Puisi-Puisi Yohan Fikri M; Dadaku Halaman Buku
Yohan Fikri M
DADAKU HALAMAN BUKU
—buat
Adilah Pratiwi
Barangkali, tak segala tangis dapat
ditulis,
sebab kadang kala, air mata serupa lema
yang gemar kau sembunyikan
dari mata sebuah kamus bahasa.
Tetapi dadaku, adalah halaman buku
yang selalu mengosongkan diri
demi memberi ruang
bagi kesedihanmu.
Karenanya, tinggallah di dadaku,
menetaplah di sana selalu;
ruang paling lapang
untuk kau menulis ulang tangis
menjadi sajak-sajak paling manis.
Malang, 2020
DI WARUNG LAMONGAN
Telah berapa banyak pantat manusia
yang duduk di kursi plastik
di warung lamongan itu,
dan menghapus kenangan
yang menempel di permukaan kursi,
yang dulu pernah kita duduki.
Waktu itu, aku duduk sebelah kanan,
dan kau sebelah kiri.
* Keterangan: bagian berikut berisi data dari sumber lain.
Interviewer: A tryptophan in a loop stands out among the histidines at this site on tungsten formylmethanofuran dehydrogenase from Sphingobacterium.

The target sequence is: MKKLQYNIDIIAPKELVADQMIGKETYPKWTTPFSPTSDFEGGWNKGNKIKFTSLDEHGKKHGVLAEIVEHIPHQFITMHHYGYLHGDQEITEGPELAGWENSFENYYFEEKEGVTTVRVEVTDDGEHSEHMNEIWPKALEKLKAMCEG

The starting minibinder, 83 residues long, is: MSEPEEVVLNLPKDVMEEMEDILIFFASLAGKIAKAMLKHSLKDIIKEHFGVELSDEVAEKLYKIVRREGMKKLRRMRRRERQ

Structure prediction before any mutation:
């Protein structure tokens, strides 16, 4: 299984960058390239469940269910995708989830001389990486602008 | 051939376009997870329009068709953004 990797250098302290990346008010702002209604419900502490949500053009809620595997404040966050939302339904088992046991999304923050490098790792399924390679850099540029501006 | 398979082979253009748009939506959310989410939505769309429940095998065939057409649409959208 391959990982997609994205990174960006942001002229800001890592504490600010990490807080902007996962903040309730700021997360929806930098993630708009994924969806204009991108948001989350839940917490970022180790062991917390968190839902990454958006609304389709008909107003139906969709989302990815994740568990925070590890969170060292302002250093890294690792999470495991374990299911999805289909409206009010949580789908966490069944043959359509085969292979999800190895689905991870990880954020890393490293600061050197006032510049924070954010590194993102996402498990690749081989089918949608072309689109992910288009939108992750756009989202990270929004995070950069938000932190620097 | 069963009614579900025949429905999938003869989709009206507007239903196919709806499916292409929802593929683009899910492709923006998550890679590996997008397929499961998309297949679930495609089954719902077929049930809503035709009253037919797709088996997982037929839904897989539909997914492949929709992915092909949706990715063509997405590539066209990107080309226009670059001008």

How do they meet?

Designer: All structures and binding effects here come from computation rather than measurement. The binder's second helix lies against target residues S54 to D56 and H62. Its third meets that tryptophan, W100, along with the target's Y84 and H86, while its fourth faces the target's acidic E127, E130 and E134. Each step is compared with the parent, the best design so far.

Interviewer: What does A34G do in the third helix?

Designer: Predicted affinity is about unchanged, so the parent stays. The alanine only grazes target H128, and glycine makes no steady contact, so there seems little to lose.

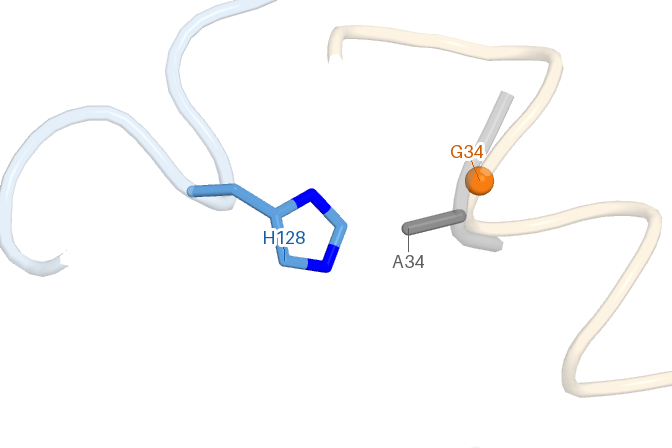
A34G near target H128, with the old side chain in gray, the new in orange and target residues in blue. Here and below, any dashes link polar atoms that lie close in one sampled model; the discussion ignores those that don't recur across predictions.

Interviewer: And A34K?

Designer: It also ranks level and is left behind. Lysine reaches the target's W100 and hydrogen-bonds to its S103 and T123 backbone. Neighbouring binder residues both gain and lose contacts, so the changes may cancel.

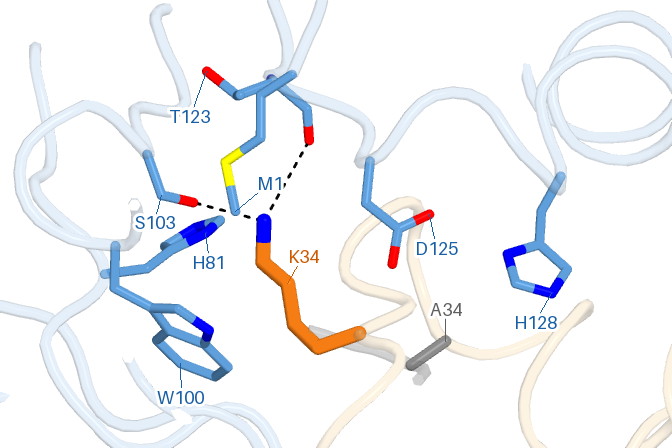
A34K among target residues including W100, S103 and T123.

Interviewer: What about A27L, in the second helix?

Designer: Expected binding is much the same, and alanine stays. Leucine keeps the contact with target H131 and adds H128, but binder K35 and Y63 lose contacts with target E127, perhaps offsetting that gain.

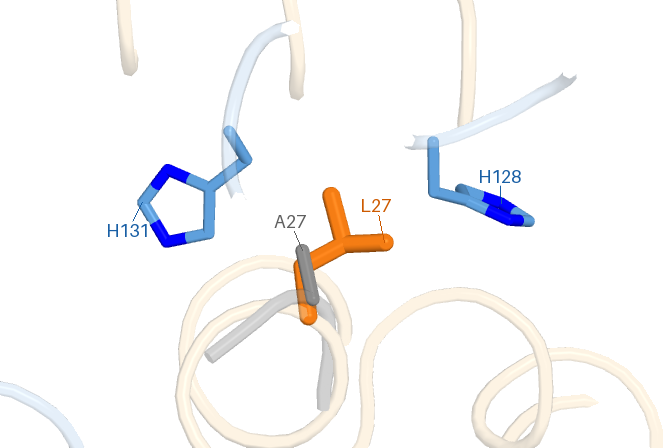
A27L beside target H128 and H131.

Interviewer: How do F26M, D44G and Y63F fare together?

Di
tengah-tengahnya,
sedikit basah tempias hujan
dan bercak air bekas kobokan.
Kaki-kaki kita yang kedinginan
saling menghangatkan.
“Pesan apa, Mas?” tanya Si Penjual.
Kutoleh ke kiri, kau toleh ke kanan,
mata kita berpandangan.
Di situlah kita sepakat,
cinta
mekar tak memandang tempat.
“Aku sama sepertimu saja,”jawabmu.
Di sini tak ada daftar menu. Tetapi di
spanduk,
tergambar bermacam lauk:
ayam
gepuk, dara gepuk, lele gepuk,
dan masih bergepuk-gepuk lauk lagi.
Gambar menu yang suka
menipu para pembeli.
Mereka—termasuk saya—berpikir
semua lauk yang tergambar di spanduk itu
tersedia.
Setelah pesan, rupanya penjual bilang,“tidak ada.”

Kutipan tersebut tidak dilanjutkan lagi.